There are also different expectations, with India seeking to use this cooperation to enhance its strategic autonomy, and US looking for partners to support the global order. Some aspects of the relationship, defence and security cooperation, have also advanced more than strategic economic engagement. At times, when the high-level political engagement slows down, economic frictions and suspicions of the past move to centre stage. This had happened also in 2012-13 when relations had taken a dip.
The two countries also seem to be grappling with differences on trade...
Trade differences between India and US are not new. During Obama’s otherwise highly successful visit to India in 2010, differences on tariffs, market access and intellectual property issues were quite sharp. Trump has taken it a notch higher by focussing on trade deficit with India, which at about $30 billion is meagre compare to $360 billion US trade deficit with China. And India, unlike China, is not an overall trade surplus country. US has also imposed tariffs on steel and aluminium imports from India on national security grounds, even though India has been declared a strategic and a major defence partner. However, officials from both countries are currently engaged in intense and frequent discussions, aimed at working out compromises on tariffs, regulatory norms, continued GSP access for India and looking at trade and deficits not in a static way, but in the perspective of growing economic linkages.

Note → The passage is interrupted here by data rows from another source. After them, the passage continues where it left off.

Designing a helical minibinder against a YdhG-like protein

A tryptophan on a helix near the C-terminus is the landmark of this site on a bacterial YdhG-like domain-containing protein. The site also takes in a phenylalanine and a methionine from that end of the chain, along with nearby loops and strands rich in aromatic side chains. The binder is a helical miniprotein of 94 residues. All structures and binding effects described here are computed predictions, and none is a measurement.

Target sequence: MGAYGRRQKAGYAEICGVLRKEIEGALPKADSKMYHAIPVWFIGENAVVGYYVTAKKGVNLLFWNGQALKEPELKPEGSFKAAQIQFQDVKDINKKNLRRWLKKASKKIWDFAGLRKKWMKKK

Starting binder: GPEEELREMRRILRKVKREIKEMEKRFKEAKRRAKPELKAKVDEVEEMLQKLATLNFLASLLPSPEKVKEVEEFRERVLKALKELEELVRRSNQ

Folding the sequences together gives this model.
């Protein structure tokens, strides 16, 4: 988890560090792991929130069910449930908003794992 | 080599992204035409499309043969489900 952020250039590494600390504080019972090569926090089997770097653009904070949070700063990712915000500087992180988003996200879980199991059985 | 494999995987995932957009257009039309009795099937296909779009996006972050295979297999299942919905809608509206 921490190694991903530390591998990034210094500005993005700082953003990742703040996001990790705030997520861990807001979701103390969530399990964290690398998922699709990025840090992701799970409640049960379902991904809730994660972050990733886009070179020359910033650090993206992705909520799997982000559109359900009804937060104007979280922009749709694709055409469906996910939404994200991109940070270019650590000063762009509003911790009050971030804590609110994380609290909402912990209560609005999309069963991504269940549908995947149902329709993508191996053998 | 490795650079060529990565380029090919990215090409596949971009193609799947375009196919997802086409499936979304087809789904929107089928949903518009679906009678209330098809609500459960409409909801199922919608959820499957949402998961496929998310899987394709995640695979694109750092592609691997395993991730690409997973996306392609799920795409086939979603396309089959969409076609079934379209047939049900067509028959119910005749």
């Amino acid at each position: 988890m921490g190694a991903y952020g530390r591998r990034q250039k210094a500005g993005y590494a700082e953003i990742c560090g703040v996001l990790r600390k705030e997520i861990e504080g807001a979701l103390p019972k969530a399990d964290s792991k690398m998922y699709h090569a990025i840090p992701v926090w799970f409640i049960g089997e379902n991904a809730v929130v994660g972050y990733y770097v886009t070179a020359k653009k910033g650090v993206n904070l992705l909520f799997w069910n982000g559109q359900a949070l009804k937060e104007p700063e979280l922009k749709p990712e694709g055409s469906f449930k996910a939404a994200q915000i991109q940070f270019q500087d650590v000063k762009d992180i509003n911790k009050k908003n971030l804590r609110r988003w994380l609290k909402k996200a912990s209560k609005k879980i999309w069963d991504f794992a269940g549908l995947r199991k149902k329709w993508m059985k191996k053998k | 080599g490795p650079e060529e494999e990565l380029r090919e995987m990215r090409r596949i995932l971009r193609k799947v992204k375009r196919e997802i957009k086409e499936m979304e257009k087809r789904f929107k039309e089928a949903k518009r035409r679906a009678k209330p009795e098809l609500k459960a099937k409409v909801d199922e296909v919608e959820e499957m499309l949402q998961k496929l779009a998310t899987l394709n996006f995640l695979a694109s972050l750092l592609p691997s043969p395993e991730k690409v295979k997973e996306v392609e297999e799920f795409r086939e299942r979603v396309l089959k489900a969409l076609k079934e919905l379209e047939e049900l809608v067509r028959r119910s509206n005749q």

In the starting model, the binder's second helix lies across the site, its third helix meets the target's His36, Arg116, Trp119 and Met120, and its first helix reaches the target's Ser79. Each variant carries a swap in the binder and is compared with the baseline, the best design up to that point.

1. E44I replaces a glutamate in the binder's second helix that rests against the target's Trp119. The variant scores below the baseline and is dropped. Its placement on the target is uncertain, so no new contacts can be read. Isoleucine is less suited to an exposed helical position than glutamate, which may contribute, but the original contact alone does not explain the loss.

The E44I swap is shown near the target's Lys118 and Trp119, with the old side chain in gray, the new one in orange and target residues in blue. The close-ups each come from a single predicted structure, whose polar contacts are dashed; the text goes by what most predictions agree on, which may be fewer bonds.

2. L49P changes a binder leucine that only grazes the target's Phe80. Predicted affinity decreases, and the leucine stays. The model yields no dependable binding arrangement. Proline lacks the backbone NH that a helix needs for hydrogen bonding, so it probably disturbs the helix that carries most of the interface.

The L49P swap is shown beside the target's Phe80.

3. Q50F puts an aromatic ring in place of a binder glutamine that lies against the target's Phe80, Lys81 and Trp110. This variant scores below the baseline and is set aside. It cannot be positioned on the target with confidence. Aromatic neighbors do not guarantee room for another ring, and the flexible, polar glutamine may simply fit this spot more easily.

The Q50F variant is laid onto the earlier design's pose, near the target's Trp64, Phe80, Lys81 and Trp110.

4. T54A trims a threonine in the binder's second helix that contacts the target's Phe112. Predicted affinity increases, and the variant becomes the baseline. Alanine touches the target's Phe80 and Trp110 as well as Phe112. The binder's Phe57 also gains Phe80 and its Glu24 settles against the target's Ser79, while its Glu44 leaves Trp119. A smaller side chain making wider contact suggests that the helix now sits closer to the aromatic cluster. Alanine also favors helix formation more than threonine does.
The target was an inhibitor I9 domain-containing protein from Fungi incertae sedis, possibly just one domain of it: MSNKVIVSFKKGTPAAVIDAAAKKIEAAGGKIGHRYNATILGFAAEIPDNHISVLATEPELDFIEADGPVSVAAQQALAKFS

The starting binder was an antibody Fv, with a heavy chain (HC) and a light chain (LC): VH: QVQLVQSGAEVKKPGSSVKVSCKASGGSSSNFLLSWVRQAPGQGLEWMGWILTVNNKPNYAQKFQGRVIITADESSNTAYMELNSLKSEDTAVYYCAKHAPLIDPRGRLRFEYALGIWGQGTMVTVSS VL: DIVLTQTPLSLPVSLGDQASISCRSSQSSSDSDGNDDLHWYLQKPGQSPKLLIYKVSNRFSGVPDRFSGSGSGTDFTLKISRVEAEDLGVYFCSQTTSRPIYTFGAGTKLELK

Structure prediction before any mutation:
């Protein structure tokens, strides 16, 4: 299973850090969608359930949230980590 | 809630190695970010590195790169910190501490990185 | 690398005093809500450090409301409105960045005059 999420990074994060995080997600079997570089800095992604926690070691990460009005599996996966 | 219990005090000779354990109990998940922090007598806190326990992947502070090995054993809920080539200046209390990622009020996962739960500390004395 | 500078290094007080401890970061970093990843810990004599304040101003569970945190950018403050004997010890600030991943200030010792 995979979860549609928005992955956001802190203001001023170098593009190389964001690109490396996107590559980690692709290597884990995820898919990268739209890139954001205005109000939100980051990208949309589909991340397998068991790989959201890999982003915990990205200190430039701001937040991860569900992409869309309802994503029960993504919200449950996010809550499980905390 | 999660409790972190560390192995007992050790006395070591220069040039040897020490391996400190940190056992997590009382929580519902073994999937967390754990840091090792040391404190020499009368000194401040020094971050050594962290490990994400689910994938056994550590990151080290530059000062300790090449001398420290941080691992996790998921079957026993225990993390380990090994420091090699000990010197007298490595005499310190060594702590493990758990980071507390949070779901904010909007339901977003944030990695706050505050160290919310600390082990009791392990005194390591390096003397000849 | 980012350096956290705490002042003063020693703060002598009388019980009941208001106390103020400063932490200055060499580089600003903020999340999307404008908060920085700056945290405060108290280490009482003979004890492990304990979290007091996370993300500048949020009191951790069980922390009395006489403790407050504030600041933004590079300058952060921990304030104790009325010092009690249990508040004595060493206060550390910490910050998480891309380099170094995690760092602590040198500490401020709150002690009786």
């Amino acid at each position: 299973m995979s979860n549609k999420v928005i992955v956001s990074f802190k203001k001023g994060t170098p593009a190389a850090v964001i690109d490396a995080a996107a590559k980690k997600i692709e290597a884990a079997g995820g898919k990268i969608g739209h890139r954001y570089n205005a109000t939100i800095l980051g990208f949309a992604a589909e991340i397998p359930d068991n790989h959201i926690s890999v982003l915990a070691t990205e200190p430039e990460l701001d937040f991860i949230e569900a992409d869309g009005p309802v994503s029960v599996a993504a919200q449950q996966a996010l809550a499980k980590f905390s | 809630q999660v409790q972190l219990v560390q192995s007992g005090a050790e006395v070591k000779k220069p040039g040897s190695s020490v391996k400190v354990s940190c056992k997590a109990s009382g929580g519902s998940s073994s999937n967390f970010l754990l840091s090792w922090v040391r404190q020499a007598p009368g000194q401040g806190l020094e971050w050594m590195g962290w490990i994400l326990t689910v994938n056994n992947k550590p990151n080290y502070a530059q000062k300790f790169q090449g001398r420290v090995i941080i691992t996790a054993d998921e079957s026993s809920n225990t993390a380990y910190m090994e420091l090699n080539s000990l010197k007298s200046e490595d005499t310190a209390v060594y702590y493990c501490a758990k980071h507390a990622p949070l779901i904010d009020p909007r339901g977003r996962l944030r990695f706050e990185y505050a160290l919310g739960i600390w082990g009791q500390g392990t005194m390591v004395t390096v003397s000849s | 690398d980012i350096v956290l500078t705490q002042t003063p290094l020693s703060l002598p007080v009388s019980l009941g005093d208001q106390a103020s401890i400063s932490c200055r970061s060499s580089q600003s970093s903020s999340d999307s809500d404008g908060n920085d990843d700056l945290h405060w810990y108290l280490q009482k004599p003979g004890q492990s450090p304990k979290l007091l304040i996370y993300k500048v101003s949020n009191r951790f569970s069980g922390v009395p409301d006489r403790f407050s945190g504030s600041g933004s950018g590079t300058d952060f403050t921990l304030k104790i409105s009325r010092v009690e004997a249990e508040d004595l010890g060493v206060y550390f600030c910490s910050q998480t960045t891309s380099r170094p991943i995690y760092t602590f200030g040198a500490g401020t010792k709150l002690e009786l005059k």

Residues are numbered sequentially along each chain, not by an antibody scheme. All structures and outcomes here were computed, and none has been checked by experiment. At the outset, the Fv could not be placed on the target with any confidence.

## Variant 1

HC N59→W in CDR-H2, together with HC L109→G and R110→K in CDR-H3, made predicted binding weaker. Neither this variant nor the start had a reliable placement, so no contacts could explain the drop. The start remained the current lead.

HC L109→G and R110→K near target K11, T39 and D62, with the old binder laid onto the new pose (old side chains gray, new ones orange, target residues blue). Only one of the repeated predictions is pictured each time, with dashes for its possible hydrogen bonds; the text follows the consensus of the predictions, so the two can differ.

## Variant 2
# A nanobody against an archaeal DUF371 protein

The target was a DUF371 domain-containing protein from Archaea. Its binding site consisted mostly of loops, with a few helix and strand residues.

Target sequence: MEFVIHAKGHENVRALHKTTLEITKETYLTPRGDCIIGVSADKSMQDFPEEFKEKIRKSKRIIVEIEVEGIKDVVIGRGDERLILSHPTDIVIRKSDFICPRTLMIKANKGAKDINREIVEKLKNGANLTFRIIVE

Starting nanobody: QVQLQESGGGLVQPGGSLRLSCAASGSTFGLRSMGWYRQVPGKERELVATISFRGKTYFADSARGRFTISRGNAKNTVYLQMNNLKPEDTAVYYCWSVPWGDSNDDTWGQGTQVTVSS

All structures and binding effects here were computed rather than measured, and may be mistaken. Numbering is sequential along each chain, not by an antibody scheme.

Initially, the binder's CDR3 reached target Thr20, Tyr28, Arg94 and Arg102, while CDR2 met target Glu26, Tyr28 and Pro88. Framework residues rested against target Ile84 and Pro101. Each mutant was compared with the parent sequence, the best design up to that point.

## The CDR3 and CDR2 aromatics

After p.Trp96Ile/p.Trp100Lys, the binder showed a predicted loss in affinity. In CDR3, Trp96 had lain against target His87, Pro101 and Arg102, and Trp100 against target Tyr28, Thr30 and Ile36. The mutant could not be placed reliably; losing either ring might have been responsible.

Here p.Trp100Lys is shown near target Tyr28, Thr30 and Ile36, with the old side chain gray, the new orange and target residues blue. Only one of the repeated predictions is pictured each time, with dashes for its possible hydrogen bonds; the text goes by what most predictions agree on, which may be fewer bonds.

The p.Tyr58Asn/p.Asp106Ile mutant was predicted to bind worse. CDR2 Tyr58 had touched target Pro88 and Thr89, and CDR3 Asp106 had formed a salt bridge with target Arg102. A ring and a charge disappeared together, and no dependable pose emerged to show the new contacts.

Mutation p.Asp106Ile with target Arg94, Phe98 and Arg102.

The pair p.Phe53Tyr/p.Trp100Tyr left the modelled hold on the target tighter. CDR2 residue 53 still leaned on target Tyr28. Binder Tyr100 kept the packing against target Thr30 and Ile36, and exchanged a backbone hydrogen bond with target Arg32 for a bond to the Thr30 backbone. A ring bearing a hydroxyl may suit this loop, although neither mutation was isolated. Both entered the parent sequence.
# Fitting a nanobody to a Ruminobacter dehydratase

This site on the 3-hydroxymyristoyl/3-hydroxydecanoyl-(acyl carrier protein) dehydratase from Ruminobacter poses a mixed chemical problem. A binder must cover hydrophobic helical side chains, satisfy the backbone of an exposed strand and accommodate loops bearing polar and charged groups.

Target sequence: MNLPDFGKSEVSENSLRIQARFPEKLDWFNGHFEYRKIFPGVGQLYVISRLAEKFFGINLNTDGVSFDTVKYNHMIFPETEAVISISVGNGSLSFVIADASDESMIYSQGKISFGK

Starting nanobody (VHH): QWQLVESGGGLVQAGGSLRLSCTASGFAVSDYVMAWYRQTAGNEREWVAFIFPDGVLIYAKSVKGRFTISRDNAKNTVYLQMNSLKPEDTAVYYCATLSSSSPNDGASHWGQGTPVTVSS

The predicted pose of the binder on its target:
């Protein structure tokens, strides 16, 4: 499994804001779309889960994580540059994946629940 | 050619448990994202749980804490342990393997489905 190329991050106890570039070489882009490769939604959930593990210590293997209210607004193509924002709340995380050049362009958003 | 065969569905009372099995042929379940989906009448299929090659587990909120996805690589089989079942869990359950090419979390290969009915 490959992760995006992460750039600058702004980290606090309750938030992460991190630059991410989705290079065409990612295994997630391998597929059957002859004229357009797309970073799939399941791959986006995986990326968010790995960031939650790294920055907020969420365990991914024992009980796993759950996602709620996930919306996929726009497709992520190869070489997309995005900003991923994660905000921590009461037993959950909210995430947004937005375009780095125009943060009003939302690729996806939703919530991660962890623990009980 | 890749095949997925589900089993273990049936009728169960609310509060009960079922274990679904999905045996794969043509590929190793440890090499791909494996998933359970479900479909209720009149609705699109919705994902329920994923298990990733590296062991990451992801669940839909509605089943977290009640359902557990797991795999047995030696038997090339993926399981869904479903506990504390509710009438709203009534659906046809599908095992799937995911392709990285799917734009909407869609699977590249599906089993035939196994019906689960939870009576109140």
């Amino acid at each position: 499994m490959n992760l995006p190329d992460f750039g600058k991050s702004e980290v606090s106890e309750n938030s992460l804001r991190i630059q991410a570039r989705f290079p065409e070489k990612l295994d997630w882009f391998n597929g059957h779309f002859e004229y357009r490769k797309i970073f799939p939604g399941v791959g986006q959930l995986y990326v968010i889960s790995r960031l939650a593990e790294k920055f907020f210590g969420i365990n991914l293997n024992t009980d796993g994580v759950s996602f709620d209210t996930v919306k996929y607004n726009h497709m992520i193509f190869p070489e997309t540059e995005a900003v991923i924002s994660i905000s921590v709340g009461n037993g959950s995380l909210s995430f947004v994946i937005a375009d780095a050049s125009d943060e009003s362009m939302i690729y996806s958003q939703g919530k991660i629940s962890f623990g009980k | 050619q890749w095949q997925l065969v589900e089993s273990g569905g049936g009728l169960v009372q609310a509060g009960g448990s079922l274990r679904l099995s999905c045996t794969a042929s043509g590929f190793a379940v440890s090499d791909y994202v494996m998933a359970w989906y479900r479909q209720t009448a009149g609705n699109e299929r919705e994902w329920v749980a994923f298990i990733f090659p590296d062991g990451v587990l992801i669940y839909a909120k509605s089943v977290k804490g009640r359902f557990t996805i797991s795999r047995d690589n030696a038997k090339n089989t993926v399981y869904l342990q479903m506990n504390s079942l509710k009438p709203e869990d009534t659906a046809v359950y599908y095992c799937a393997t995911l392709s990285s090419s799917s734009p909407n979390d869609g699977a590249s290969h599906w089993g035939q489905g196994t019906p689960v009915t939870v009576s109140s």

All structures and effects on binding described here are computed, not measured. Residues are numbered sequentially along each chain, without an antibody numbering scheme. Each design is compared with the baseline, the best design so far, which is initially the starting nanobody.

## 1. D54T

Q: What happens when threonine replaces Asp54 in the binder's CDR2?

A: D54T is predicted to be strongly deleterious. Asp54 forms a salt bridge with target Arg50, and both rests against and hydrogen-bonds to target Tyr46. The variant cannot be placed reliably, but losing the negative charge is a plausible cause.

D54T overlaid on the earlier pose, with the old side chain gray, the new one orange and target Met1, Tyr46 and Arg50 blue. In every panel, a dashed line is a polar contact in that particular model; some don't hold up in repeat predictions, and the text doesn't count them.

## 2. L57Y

It seems as if there was a pattern of “course correction" in Indian diplomacy since the beginning of this year, given the informal summits with Russia and China. What impact will this have on India-US ties?
I believe that an overarching objective of Indian diplomacy has been to maintain strategic autonomy of decision making. Russia remains India’s largest defence partner, accounting for more than 60% of our inventory. It has also reliably provided us political support in the global context. China is a major neighbour, sharing thousands of kilometers of a disputed boundary, and with a growing economic, political and strategic footprint, including in our immediate vicinity in South Asia and the Indian Ocean region. It would, therefore, make sense for us to preserve and consolidate further the relationship with Russia, and have a deeper, long-term oriented dialogue with China. At the same time, if we look at trade, investment, diaspora, education and defence dimensions in a comprehensive manner, the US would be our topmost partner. The US has also been singularly helpful in promoting our global aspirations through civil nuclear cooperation agreement and membership in international export control regimes. Even as we inevitably consolidate our relationship with the US, we must also strive to maintain leverage.
How far do you see Countering America’s Adversaries through Sanctions Act (CAATSA) as a hurdle in India-US ties? Given that Trump is meeting President Putin in Helsinki on 16 July, do you see this irritant dissolving soon?
CAATSA can be a major hurdle. India cannot permit any other country to dictate the nature of its cooperation with Russia. If US imposes any sanctions on India for a major defence purchase from Russia, it would only reinforce perceptions about unreliability of the US as a partner, and revive the mistrust and negative memories of the past. CAATSA is a product of US domestic politics, with the US Congress seeking to ‘punish’ Russia for alleged interference in the 2016 presidential elections, and constrain Trump in his outreach. The fallout should not be on India. Despite Congressional prescriptions, the US administration always has a measure of flexibility in how it implements sanctions. We have to see if the meeting with Putin enables Trump more political space in interpreting and implementing the sanctions.